Lines in which "measured" appears should be pulled from the data below.

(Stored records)
+++

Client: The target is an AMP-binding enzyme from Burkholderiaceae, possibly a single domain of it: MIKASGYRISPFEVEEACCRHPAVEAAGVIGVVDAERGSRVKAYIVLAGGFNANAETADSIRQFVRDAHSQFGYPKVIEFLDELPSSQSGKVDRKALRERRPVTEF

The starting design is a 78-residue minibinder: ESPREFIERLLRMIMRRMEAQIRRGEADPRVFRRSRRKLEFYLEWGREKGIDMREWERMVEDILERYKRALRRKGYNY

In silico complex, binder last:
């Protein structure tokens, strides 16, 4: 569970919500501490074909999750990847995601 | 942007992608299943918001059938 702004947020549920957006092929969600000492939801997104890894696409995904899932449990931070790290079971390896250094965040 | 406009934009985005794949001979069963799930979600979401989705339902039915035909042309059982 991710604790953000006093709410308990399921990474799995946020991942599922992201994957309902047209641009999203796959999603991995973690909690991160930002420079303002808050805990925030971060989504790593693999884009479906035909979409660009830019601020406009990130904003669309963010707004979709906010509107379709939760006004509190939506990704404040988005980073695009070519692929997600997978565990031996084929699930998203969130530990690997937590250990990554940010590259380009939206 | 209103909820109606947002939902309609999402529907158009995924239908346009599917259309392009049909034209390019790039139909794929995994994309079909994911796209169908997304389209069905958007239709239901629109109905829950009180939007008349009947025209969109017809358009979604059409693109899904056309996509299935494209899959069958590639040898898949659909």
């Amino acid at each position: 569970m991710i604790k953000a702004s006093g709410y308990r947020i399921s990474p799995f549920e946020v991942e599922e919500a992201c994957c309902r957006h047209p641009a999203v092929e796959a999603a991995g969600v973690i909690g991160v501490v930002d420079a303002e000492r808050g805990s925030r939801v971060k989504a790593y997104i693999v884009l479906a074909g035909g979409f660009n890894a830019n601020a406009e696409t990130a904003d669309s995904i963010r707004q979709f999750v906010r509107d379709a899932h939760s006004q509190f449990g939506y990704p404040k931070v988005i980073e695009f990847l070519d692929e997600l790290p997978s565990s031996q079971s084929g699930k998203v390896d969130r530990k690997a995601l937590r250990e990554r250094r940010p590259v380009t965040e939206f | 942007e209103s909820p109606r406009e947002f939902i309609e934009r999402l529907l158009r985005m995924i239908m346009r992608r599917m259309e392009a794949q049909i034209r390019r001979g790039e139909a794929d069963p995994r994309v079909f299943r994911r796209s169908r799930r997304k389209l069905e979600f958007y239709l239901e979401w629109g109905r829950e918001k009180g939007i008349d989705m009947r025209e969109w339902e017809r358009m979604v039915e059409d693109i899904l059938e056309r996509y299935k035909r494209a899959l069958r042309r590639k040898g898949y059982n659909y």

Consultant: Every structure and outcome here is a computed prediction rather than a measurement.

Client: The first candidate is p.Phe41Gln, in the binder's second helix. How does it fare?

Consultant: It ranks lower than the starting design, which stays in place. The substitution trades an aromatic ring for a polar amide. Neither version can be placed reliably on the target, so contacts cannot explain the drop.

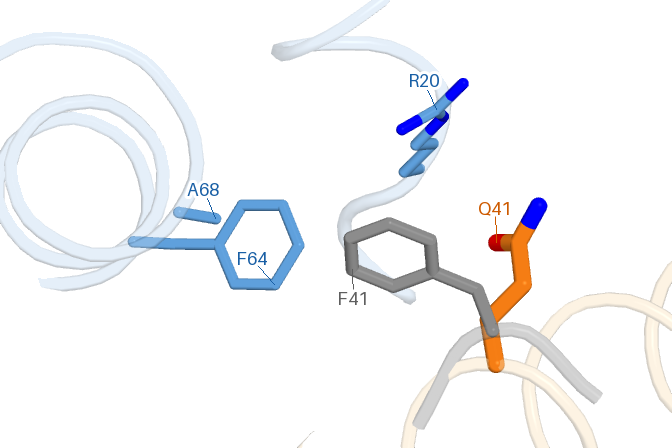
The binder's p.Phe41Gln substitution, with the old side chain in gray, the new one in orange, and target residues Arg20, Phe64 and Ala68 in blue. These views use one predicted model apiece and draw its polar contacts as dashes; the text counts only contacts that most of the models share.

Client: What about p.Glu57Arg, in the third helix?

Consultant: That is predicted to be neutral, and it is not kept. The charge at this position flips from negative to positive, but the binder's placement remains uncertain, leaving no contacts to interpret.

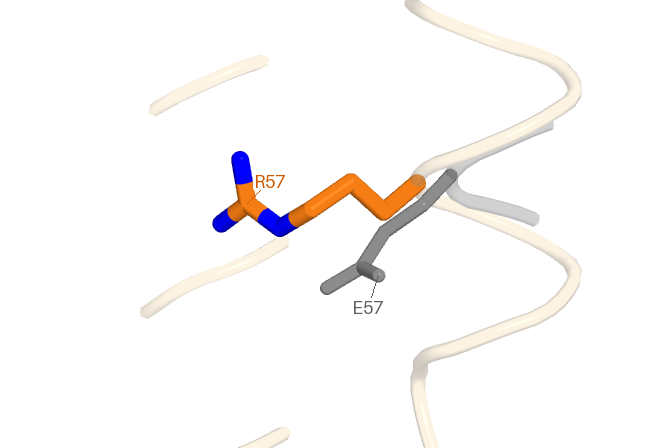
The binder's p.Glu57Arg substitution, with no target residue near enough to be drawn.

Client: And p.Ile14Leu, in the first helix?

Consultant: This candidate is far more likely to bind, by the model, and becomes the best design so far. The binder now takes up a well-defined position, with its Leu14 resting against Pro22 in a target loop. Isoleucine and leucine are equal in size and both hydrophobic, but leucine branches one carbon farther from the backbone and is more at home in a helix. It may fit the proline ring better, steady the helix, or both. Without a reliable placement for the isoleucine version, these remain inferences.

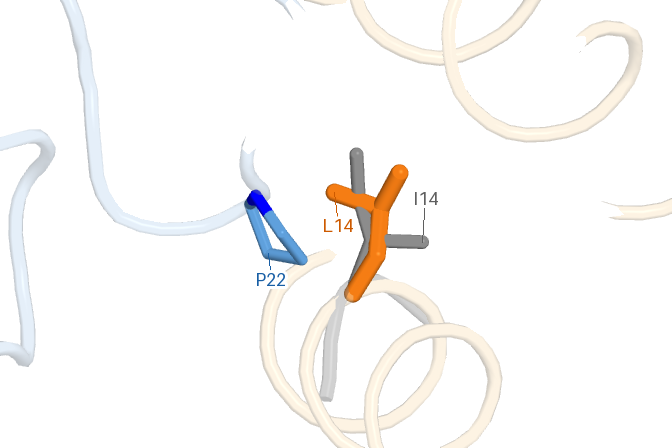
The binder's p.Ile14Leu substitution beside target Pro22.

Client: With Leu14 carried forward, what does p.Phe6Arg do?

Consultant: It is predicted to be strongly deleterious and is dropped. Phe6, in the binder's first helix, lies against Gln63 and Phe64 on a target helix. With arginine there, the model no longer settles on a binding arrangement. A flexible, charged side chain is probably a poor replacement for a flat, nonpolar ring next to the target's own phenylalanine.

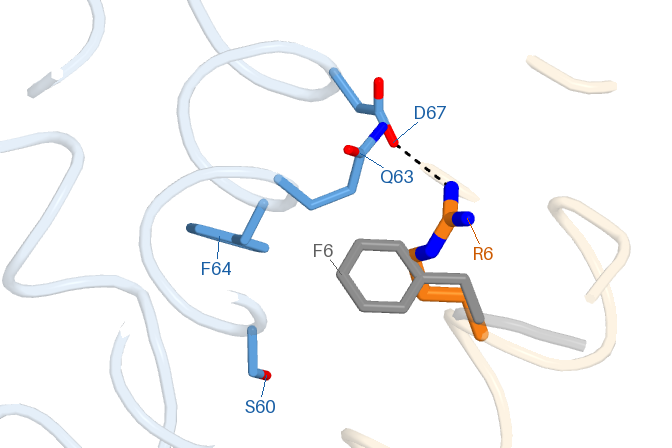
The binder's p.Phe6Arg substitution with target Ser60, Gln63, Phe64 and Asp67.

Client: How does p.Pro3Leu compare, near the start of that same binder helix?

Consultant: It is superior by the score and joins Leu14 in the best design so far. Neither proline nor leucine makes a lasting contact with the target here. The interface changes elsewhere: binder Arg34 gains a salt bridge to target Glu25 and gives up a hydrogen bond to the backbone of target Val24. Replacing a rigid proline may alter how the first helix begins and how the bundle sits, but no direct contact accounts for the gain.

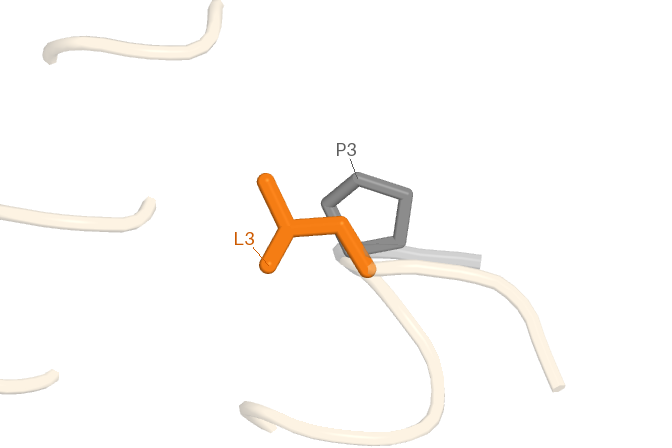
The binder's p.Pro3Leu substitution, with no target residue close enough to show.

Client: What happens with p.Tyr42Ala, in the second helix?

+++

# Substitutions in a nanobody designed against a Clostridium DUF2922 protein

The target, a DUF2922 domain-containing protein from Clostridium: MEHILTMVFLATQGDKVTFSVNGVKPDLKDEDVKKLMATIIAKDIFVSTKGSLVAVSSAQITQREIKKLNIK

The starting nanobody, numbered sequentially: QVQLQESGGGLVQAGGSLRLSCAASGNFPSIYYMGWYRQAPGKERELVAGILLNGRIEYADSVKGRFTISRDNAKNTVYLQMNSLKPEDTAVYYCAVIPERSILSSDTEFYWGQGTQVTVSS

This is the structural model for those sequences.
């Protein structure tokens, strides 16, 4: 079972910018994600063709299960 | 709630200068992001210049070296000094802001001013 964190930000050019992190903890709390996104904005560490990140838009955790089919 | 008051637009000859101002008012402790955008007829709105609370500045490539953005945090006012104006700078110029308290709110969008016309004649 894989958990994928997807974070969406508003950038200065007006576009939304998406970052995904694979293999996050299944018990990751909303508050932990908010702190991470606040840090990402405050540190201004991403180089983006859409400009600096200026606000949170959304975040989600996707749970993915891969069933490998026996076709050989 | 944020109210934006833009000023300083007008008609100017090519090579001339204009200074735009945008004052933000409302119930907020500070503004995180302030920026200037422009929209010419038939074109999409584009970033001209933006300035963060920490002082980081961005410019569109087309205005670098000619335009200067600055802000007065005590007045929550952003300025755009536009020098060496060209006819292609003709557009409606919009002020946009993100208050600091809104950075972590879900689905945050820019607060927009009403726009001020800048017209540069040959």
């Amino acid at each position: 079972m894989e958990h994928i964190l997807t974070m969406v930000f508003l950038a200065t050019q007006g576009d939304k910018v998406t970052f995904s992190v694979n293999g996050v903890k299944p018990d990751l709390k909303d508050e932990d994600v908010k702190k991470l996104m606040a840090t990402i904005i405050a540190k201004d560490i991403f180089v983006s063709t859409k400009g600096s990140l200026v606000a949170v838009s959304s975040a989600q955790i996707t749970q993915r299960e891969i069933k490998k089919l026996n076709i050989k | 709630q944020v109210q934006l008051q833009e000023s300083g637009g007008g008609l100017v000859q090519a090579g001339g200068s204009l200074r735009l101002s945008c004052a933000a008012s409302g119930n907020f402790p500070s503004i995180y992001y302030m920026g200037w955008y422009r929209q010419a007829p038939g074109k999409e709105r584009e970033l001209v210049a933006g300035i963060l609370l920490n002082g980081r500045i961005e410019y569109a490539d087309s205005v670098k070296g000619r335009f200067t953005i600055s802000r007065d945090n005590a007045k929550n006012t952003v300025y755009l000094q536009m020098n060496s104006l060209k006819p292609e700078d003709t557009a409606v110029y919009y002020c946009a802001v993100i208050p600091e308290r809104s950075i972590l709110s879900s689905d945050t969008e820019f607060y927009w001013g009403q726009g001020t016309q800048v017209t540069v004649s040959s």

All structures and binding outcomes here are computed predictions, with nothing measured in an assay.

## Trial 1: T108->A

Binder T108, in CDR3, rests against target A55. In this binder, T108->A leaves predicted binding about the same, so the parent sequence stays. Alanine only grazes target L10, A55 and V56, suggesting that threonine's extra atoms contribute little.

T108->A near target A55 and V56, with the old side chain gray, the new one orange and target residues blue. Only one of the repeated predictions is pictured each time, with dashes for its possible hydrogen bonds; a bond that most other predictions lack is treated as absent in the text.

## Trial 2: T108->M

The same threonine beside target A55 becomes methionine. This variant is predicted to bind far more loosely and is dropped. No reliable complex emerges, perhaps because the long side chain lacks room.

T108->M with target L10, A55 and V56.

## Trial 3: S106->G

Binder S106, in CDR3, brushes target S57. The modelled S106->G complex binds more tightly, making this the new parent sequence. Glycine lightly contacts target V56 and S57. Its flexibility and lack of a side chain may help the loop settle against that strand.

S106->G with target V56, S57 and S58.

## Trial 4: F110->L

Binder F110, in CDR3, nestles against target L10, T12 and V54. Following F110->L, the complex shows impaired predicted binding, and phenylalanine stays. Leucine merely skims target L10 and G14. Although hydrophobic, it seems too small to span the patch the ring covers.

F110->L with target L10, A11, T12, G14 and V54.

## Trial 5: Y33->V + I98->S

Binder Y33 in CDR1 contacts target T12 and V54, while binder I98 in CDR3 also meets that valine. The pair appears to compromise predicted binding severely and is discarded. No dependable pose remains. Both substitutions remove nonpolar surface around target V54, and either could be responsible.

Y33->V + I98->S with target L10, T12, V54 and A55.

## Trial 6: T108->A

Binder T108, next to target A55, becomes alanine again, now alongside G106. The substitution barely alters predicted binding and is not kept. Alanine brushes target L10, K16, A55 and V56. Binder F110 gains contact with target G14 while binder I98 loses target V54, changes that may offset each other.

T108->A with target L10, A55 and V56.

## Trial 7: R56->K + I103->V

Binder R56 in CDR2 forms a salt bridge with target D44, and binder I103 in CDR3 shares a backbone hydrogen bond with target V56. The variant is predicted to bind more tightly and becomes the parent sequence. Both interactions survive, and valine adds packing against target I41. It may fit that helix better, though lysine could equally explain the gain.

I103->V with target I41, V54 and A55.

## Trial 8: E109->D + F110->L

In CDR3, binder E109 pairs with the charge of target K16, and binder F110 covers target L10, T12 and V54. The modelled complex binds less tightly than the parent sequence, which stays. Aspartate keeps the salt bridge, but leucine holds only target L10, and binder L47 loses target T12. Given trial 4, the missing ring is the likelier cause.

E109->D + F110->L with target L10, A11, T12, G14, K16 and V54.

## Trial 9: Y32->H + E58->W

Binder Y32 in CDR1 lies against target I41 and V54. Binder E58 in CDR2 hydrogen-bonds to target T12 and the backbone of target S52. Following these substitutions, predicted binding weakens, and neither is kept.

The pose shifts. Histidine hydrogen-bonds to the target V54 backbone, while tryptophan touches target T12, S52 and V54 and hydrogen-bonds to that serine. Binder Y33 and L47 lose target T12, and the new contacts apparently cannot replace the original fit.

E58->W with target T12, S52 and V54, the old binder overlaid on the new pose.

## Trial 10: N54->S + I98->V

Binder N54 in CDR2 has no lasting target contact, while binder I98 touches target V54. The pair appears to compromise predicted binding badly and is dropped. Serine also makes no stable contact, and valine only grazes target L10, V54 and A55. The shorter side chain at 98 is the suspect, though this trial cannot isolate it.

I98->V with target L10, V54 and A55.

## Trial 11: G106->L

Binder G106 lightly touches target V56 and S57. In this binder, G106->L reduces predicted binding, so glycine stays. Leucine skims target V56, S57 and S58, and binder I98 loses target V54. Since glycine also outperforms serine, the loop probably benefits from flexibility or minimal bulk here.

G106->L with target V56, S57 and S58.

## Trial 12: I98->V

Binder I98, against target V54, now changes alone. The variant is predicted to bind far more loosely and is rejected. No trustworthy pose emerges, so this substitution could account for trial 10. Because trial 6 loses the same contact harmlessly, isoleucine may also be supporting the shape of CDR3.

+++

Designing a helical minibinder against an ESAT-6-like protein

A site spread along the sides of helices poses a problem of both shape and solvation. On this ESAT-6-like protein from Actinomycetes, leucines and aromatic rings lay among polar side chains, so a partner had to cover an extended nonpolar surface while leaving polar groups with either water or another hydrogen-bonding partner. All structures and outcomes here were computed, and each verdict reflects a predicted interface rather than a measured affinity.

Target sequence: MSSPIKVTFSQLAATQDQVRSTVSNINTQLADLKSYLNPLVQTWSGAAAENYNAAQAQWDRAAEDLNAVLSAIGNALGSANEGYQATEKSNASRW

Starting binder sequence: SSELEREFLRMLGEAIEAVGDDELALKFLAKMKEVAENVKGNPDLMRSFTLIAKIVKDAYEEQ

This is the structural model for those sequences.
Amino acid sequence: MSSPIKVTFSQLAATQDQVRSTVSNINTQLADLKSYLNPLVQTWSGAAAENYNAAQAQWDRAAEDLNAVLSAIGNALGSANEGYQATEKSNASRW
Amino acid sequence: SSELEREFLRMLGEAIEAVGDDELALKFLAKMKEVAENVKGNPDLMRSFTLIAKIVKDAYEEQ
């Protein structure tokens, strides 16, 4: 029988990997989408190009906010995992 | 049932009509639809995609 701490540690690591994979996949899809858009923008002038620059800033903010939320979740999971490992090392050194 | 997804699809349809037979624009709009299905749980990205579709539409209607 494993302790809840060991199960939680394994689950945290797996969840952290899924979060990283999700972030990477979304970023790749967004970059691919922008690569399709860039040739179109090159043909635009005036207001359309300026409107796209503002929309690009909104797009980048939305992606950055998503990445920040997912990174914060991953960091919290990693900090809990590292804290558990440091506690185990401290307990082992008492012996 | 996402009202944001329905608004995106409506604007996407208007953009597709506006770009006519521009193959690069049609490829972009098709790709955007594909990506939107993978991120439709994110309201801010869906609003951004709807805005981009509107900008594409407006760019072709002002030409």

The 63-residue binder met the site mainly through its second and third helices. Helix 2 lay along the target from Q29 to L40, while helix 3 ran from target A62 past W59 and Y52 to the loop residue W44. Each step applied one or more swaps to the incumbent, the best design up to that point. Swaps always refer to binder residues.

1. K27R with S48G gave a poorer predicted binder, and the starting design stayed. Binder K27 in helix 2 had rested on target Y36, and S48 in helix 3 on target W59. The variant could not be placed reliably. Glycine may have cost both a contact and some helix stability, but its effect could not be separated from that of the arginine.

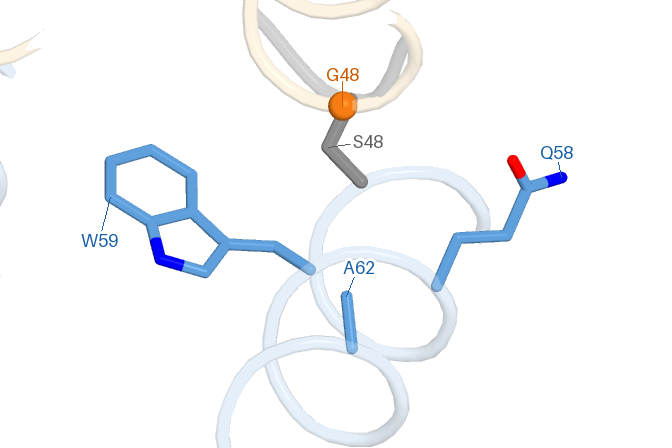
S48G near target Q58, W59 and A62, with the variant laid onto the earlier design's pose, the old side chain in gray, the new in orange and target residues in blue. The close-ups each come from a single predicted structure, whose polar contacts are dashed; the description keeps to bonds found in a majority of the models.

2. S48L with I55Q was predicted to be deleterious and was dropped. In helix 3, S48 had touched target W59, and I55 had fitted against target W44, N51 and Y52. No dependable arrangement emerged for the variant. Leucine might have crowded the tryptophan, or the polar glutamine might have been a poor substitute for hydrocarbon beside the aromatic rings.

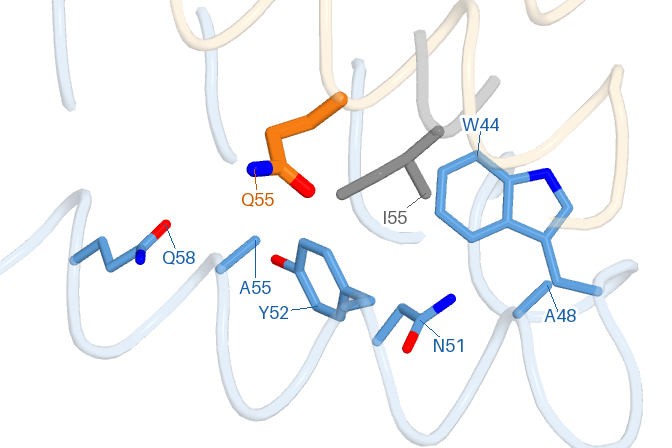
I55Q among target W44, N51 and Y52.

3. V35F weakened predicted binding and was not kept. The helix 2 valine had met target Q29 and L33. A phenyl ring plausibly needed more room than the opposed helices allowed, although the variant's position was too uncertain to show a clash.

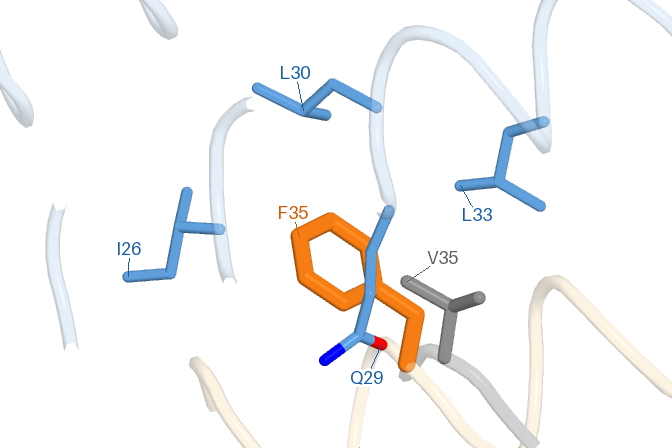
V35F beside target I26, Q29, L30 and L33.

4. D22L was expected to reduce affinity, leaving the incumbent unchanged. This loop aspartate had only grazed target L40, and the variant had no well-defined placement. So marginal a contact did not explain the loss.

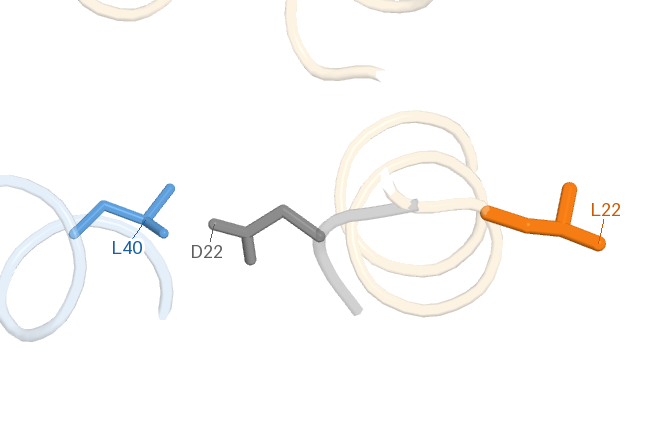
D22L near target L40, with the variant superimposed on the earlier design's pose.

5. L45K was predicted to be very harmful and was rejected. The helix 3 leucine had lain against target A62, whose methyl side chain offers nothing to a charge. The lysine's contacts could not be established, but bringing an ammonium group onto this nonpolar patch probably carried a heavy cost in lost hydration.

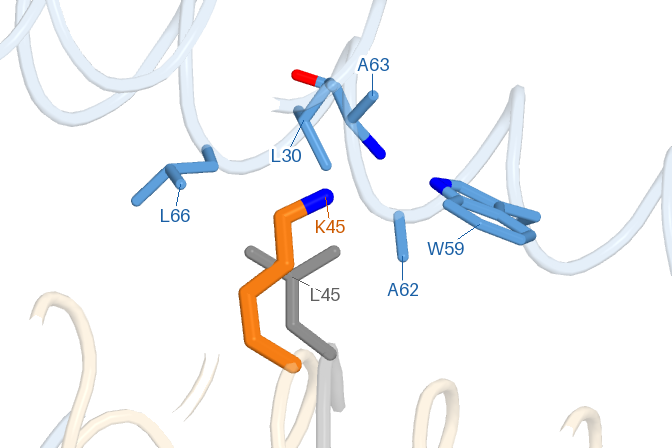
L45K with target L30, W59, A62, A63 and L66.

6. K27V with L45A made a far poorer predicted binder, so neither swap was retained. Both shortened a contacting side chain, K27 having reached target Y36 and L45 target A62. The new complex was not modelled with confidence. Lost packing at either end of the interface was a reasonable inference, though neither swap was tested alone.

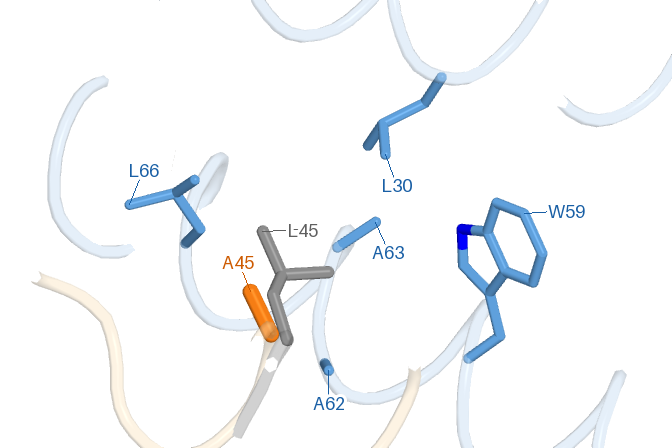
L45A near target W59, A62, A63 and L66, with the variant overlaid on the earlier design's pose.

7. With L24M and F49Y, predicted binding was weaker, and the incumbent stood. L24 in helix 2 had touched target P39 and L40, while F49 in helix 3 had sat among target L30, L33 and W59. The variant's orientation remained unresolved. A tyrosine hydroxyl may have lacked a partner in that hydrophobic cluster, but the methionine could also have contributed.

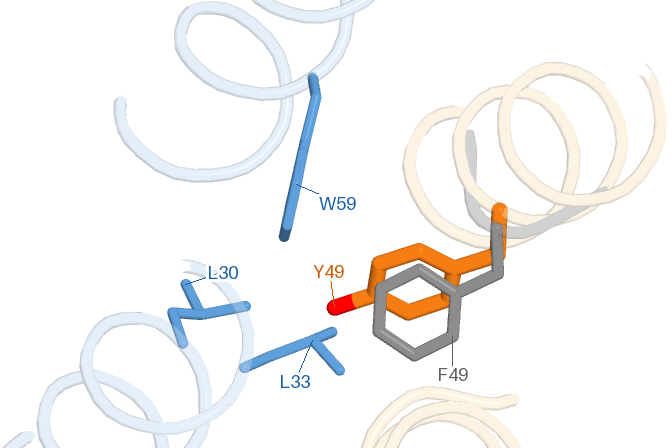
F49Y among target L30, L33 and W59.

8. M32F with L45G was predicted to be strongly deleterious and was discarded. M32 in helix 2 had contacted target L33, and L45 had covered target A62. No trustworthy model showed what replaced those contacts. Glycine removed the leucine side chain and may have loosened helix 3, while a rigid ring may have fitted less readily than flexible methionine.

+++

- **Result of this exercise**
All structures and binding outcomes here are computed predictions, with nothing measured in an assay.
A site spread along the sides of helices poses a problem of both shape and solvation. On this ESAT-6-like protein from Actinomycetes, leucines and aromatic rings lay among polar side chains, so a partner had to cover an extended nonpolar surface while leaving polar groups with either water or another hydrogen-bonding partner. All structures and outcomes here were computed, and each verdict reflects a predicted interface rather than a measured affinity.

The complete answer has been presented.